抬头看向苗秀秀,“别担心,不是苗天赐打出来的,不过当时他正好碰到了这个地方……”
沈晏礼突然变得有些欲言又止。
苗秀秀皱起眉头,眼神再次飘向沈晏礼受伤的地方。
忽然明白了,他为何不肯把话说完。
无非是因为流血的地方,从头到尾都是他自己干的!
苗秀秀回忆起刚才,某人在被苗天赐碰到后,故作虚弱的跌倒在地,手就一直紧紧捂在伤口的位置。

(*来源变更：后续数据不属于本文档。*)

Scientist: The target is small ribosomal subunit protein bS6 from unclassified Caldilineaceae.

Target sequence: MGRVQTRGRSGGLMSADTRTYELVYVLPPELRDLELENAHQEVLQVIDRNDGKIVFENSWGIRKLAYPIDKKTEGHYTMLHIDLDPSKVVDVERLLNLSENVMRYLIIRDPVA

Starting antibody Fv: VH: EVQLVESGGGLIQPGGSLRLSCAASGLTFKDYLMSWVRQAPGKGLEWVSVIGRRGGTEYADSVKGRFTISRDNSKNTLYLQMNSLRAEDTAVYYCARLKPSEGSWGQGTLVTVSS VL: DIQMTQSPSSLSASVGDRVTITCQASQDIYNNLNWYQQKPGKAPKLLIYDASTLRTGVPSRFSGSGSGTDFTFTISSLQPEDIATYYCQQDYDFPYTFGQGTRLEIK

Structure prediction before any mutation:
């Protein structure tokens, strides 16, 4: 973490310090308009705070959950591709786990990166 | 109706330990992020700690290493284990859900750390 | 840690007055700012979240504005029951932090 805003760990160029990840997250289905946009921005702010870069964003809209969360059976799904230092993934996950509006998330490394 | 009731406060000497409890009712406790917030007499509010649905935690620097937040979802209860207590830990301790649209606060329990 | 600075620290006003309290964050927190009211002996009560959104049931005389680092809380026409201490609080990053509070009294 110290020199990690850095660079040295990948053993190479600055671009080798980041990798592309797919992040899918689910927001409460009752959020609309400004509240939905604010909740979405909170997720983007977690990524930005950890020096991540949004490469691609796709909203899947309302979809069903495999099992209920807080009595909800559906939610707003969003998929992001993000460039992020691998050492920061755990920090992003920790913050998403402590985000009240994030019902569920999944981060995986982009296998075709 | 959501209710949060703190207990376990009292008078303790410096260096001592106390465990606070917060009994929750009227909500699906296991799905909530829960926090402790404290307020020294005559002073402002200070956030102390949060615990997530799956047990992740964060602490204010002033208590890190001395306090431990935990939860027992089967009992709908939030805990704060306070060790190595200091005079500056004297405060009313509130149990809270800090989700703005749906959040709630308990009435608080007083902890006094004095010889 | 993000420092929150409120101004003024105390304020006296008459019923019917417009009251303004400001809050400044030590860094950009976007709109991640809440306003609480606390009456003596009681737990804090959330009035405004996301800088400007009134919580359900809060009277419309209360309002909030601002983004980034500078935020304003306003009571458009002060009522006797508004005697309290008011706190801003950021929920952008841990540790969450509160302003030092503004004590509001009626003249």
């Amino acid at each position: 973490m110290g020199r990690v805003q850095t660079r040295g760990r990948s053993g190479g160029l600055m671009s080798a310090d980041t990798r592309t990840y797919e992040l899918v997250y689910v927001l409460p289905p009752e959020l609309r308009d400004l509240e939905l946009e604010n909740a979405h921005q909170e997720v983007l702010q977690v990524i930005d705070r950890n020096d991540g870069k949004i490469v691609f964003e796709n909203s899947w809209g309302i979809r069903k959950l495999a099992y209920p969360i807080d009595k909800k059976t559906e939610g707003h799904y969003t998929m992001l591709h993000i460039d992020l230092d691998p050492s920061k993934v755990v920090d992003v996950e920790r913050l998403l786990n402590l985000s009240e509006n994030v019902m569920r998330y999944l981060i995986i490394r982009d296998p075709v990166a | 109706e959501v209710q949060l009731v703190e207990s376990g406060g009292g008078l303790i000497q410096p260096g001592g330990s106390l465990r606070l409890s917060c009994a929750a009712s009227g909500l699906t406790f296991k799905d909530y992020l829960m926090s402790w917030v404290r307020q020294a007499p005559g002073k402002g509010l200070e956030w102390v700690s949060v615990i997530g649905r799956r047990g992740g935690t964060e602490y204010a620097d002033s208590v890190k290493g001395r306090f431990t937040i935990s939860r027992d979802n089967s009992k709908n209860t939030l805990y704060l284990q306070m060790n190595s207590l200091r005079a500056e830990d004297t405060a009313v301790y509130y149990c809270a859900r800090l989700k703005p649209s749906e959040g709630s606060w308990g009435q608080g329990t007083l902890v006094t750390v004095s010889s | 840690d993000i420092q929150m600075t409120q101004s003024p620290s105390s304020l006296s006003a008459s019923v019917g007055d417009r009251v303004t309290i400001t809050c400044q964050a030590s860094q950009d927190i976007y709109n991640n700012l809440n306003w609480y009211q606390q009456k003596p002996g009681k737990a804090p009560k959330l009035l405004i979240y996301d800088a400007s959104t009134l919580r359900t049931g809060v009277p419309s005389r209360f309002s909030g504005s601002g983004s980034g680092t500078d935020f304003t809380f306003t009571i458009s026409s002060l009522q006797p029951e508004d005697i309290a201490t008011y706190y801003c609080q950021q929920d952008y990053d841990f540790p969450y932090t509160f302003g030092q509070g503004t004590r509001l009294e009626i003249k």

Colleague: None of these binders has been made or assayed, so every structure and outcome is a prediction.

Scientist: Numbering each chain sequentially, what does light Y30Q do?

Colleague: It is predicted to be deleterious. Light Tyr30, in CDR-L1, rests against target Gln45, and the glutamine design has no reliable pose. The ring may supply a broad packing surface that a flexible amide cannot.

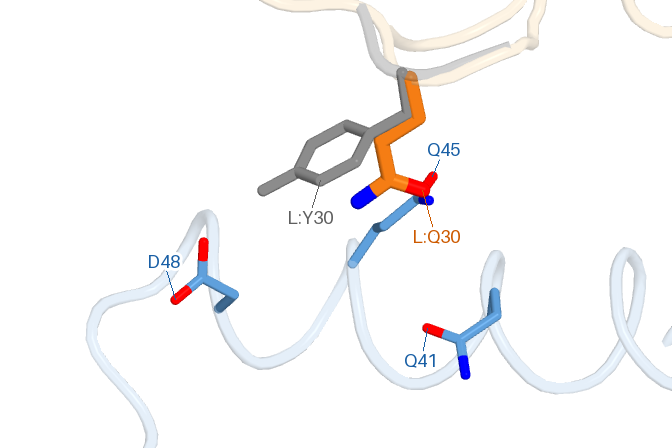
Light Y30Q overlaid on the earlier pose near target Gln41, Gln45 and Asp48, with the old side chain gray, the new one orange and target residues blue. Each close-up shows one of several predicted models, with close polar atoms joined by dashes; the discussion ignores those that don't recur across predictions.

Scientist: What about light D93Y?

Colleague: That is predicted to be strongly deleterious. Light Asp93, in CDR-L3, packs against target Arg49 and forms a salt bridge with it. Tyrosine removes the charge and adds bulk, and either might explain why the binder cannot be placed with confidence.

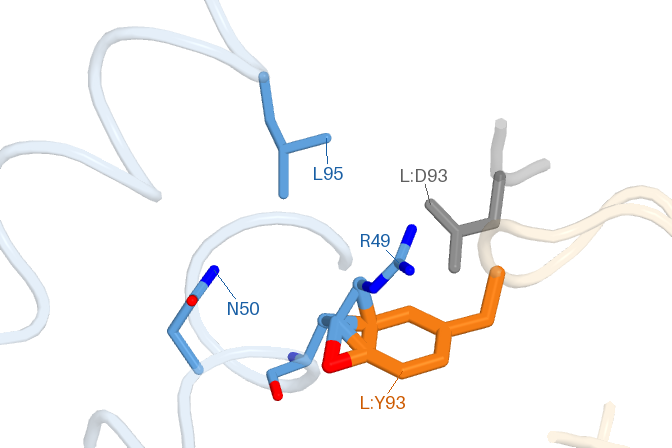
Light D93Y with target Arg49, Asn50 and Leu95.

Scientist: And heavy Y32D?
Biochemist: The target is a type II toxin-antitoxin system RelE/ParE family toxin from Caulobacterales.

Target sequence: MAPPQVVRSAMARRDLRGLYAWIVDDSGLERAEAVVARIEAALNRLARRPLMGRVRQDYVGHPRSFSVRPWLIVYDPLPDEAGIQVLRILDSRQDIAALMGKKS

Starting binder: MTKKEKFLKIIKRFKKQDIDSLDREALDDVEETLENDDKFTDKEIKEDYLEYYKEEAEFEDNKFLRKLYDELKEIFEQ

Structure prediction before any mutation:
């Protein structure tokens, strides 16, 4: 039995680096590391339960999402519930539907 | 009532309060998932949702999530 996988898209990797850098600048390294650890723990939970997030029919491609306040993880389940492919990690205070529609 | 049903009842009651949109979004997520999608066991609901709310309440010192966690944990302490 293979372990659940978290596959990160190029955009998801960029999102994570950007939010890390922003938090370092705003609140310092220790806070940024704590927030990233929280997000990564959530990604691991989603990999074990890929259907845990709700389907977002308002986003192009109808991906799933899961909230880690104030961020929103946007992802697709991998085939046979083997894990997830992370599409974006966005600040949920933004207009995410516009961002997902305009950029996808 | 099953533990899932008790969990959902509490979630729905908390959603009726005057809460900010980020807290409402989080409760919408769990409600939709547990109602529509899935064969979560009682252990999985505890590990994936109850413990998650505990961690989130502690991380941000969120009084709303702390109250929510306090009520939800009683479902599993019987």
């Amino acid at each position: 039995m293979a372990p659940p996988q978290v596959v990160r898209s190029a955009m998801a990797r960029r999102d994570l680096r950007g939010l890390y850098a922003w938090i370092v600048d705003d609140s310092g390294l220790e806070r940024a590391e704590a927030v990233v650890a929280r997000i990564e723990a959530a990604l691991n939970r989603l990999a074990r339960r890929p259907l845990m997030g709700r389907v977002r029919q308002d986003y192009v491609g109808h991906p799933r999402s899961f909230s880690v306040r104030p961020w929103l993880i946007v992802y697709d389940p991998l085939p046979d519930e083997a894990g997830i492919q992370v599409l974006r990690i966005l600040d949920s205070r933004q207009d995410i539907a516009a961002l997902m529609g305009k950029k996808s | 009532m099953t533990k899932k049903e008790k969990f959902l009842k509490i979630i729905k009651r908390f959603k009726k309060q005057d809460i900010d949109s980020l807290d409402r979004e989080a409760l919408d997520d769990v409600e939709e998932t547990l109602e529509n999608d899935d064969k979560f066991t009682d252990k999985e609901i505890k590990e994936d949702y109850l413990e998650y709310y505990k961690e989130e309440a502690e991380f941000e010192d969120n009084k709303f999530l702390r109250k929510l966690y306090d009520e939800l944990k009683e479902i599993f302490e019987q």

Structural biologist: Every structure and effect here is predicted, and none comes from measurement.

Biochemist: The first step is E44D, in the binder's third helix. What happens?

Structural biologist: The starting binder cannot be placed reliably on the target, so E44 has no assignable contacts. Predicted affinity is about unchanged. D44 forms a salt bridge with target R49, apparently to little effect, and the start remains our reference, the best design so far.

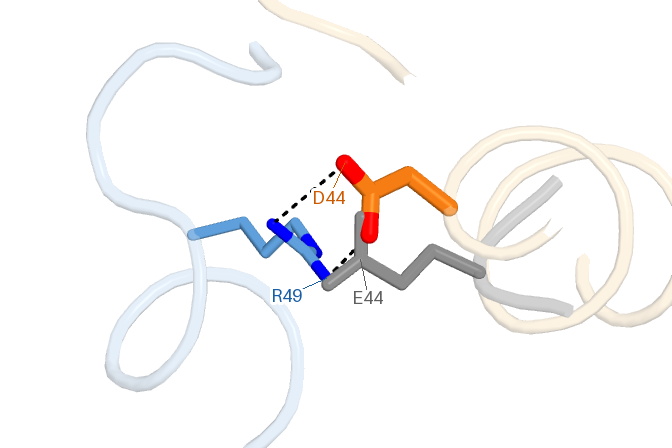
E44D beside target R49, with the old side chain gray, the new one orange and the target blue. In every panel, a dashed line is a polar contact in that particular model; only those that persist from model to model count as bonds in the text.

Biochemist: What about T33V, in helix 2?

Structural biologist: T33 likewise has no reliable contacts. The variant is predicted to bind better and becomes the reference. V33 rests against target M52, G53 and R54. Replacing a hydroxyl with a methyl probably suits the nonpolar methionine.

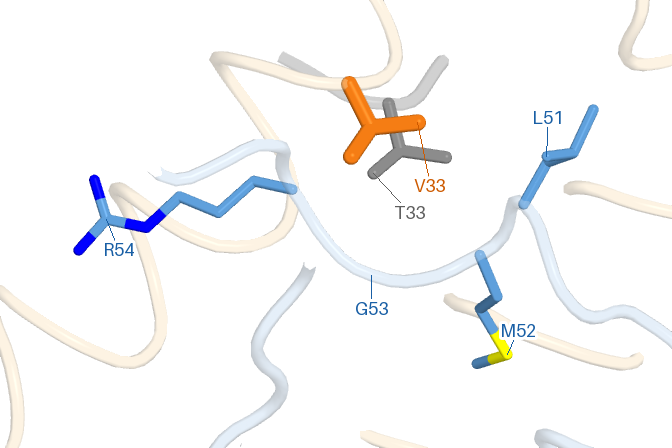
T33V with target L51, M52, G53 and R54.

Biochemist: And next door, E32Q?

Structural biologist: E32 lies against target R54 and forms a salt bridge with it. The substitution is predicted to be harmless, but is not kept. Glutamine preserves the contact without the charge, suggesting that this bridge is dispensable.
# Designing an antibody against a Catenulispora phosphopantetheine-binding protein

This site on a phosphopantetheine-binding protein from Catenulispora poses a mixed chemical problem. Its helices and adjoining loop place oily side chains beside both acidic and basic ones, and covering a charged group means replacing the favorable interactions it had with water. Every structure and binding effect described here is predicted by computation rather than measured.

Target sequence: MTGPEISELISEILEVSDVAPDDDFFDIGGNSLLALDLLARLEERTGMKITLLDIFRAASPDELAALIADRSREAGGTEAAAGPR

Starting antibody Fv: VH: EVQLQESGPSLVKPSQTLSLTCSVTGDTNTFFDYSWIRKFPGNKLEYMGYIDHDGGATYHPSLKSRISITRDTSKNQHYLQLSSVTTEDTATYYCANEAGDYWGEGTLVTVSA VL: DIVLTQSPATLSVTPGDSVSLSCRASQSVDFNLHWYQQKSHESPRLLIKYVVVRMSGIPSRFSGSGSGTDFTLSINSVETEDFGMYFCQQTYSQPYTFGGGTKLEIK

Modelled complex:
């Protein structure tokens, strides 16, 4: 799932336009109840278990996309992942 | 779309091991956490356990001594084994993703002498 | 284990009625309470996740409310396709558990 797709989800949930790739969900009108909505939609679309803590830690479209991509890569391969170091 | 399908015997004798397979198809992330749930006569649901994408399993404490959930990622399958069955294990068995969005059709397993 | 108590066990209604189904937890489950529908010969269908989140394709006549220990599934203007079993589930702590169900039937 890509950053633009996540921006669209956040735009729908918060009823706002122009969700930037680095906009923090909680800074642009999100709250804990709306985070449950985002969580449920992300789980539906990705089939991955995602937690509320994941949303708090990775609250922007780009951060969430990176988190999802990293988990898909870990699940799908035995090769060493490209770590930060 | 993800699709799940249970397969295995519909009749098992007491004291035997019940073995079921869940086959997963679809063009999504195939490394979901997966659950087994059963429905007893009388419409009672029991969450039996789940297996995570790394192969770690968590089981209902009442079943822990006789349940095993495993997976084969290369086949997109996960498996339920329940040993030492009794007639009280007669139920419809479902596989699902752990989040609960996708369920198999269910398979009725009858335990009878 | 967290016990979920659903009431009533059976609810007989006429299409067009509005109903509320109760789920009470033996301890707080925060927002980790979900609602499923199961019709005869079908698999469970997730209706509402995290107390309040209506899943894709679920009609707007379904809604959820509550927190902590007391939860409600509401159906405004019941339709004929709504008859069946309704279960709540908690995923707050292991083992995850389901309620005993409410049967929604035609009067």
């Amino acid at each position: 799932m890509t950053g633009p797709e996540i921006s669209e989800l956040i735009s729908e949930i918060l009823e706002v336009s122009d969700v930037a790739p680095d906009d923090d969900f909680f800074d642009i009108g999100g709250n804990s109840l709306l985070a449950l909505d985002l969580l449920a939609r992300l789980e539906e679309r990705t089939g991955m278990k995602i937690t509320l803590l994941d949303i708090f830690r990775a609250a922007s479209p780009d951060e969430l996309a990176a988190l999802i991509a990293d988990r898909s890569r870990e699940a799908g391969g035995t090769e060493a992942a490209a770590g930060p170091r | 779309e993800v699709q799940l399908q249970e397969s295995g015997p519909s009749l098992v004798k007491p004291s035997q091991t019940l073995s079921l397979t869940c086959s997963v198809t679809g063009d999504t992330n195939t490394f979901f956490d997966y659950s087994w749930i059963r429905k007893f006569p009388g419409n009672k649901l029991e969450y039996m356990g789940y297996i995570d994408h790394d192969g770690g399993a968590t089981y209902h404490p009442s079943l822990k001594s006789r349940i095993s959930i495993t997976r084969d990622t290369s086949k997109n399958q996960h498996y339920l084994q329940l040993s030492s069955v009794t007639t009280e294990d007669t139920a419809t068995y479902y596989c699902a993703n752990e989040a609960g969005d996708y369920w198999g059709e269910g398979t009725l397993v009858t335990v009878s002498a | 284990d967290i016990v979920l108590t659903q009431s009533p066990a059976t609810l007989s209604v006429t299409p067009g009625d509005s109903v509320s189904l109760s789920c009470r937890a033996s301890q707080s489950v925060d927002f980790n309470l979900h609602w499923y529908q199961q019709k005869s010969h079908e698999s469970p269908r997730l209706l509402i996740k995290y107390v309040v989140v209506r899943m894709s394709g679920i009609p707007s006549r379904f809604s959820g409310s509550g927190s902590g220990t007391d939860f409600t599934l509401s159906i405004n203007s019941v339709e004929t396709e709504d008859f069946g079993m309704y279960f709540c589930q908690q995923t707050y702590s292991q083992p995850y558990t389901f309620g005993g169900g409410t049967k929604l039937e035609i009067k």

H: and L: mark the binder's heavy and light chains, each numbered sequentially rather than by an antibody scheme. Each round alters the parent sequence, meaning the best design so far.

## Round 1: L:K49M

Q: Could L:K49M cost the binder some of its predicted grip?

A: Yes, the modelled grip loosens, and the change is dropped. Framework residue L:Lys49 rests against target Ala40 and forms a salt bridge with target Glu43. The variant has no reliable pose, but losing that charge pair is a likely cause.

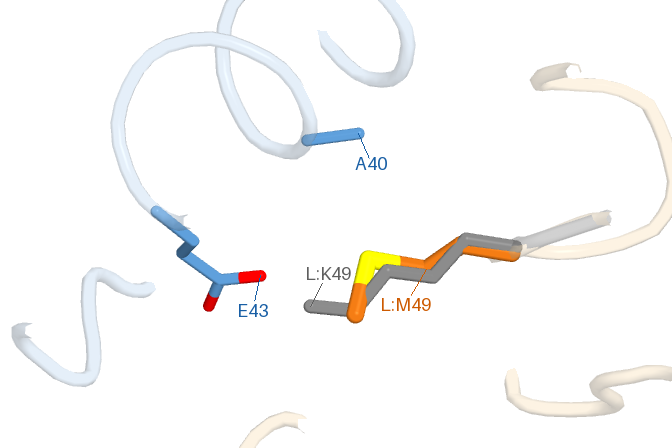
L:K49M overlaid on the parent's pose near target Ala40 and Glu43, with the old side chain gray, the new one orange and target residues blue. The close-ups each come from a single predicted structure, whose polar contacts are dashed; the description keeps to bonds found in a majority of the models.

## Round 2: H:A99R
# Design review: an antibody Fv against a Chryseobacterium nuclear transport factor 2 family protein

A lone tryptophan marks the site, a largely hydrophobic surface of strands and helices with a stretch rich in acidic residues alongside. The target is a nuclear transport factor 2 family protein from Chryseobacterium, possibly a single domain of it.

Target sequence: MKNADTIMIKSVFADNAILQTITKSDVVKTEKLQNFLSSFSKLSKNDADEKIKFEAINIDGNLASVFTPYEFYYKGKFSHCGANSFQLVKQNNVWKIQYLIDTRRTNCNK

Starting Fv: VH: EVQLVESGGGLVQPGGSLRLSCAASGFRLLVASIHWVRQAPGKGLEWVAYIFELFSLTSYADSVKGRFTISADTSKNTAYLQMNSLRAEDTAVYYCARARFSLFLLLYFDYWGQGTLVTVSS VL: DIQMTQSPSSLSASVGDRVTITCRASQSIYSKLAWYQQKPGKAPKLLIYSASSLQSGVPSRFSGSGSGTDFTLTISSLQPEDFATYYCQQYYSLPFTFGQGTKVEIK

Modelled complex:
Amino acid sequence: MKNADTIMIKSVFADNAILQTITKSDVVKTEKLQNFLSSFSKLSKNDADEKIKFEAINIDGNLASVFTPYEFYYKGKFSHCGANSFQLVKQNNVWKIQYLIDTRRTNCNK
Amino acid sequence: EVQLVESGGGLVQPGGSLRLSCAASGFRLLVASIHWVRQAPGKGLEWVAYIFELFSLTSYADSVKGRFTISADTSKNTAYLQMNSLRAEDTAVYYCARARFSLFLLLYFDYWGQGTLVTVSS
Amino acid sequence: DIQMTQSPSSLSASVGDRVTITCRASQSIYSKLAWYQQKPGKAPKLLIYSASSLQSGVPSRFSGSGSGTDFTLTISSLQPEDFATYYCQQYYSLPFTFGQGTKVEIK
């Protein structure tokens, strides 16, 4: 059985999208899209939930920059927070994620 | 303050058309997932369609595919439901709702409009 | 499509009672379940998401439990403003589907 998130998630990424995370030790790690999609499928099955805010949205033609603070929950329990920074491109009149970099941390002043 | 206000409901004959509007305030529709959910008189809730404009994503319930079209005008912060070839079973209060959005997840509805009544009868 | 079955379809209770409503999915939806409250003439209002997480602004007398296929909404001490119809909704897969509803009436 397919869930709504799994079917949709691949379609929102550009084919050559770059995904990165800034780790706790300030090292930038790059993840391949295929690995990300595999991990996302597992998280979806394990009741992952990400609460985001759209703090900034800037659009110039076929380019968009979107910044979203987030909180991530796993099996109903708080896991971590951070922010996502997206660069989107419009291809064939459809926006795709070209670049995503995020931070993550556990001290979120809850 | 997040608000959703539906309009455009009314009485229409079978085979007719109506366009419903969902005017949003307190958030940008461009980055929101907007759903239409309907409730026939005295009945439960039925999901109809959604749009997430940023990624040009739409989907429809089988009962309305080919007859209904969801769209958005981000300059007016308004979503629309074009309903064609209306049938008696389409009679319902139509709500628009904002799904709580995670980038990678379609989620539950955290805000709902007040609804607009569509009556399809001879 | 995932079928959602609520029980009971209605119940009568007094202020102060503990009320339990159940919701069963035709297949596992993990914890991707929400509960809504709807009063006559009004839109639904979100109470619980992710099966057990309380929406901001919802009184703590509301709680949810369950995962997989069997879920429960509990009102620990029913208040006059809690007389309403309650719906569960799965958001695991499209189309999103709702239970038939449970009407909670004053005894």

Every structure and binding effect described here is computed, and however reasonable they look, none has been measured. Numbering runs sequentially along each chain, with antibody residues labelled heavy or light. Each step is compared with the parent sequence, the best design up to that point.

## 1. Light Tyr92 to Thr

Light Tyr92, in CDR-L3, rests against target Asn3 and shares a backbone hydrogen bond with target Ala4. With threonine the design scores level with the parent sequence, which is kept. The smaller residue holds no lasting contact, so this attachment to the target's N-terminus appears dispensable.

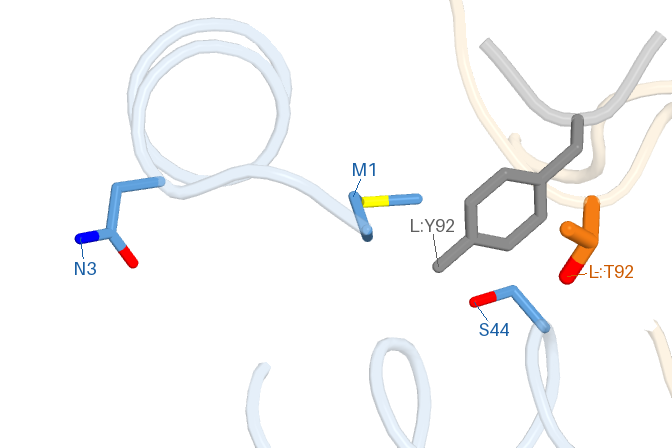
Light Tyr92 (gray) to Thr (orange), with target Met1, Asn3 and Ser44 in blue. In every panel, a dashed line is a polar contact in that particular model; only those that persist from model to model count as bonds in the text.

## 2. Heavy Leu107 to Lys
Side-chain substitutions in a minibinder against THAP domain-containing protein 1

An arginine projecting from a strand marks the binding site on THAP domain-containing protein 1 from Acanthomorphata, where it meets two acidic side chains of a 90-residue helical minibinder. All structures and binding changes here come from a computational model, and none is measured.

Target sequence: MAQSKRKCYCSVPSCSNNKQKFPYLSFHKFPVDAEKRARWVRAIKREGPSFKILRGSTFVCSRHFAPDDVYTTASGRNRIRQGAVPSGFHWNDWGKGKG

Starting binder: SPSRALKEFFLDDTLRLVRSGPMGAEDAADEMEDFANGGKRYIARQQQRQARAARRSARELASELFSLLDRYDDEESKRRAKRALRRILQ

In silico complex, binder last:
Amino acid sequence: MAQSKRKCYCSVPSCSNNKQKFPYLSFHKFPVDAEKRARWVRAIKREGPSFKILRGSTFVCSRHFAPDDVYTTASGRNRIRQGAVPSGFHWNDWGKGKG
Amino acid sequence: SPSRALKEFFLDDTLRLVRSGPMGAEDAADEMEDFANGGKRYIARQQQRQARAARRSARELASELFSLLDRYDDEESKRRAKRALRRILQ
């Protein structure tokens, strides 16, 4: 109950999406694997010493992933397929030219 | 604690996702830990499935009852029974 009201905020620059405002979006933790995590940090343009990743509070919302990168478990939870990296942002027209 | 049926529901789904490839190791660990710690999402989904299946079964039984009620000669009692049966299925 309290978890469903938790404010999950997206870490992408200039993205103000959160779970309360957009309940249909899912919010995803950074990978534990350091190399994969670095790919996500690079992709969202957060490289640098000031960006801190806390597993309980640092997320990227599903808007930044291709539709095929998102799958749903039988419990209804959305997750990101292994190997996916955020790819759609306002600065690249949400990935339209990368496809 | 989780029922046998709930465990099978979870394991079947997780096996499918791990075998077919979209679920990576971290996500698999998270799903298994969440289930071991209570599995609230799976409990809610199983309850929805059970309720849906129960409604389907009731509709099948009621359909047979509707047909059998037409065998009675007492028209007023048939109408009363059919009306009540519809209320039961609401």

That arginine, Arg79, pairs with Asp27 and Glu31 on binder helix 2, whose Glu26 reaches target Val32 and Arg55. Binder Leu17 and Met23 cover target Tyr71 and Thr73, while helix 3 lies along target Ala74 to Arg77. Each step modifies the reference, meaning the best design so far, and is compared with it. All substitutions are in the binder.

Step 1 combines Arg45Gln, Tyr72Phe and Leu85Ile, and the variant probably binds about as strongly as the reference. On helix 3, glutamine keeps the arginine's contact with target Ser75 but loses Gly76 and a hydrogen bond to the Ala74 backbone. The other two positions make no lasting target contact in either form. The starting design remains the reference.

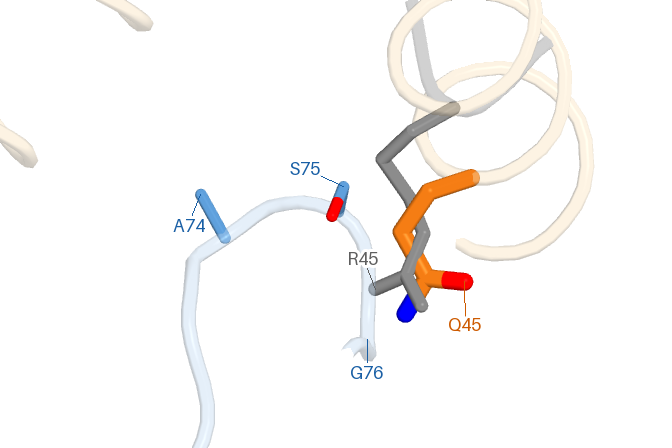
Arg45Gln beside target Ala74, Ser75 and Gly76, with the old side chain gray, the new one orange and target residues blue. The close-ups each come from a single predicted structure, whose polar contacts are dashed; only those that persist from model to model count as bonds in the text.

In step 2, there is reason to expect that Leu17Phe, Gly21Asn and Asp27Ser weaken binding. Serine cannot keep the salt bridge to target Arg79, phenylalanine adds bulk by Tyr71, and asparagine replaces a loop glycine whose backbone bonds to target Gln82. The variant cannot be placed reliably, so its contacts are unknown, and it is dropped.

原本她还以为是沈晏礼想跟她一样,故意碰瓷,这才摆出一副受了伤的姿态。
没想到他的算盘竟然打得这么响。
胳膊上那块血迹。
没猜错的话,应该是沈晏礼趁着旁人的注意力,都在她和苗大壮身上。
偷偷自己用力,硬生生将之前胳膊上的伤口,给重新撕开。
想到这种撕心裂肺的疼痛。
苗秀秀五官紧紧皱在一起,“你其实没必要这么做的,按照我的办法来,也能把那些人赶走的。”
“没用的。”沈晏礼苦笑着摇头,“继续跟他们磨嘴皮子功夫,怕是一路吵到明天早上,都得不到任何答案。”
他看了眼手腕上,被染红的一大片。
“麻烦你替我洗衣裳了。”
多奇怪。
明明受伤的人是他,现在却表现出一副无所谓的样子。
虽然没了之前那副拒人于千里之外的姿态,但就连替他洗衣裳都要主动道谢……
作为一个靠打猎为生的乡野村夫,沈晏礼的所作所为,未免有些太过奇怪。
苗秀秀张了张嘴。
想要问他些问题。
但是看见那块血淋淋的痕迹,到了嘴边的话,又选择重新咽了回去。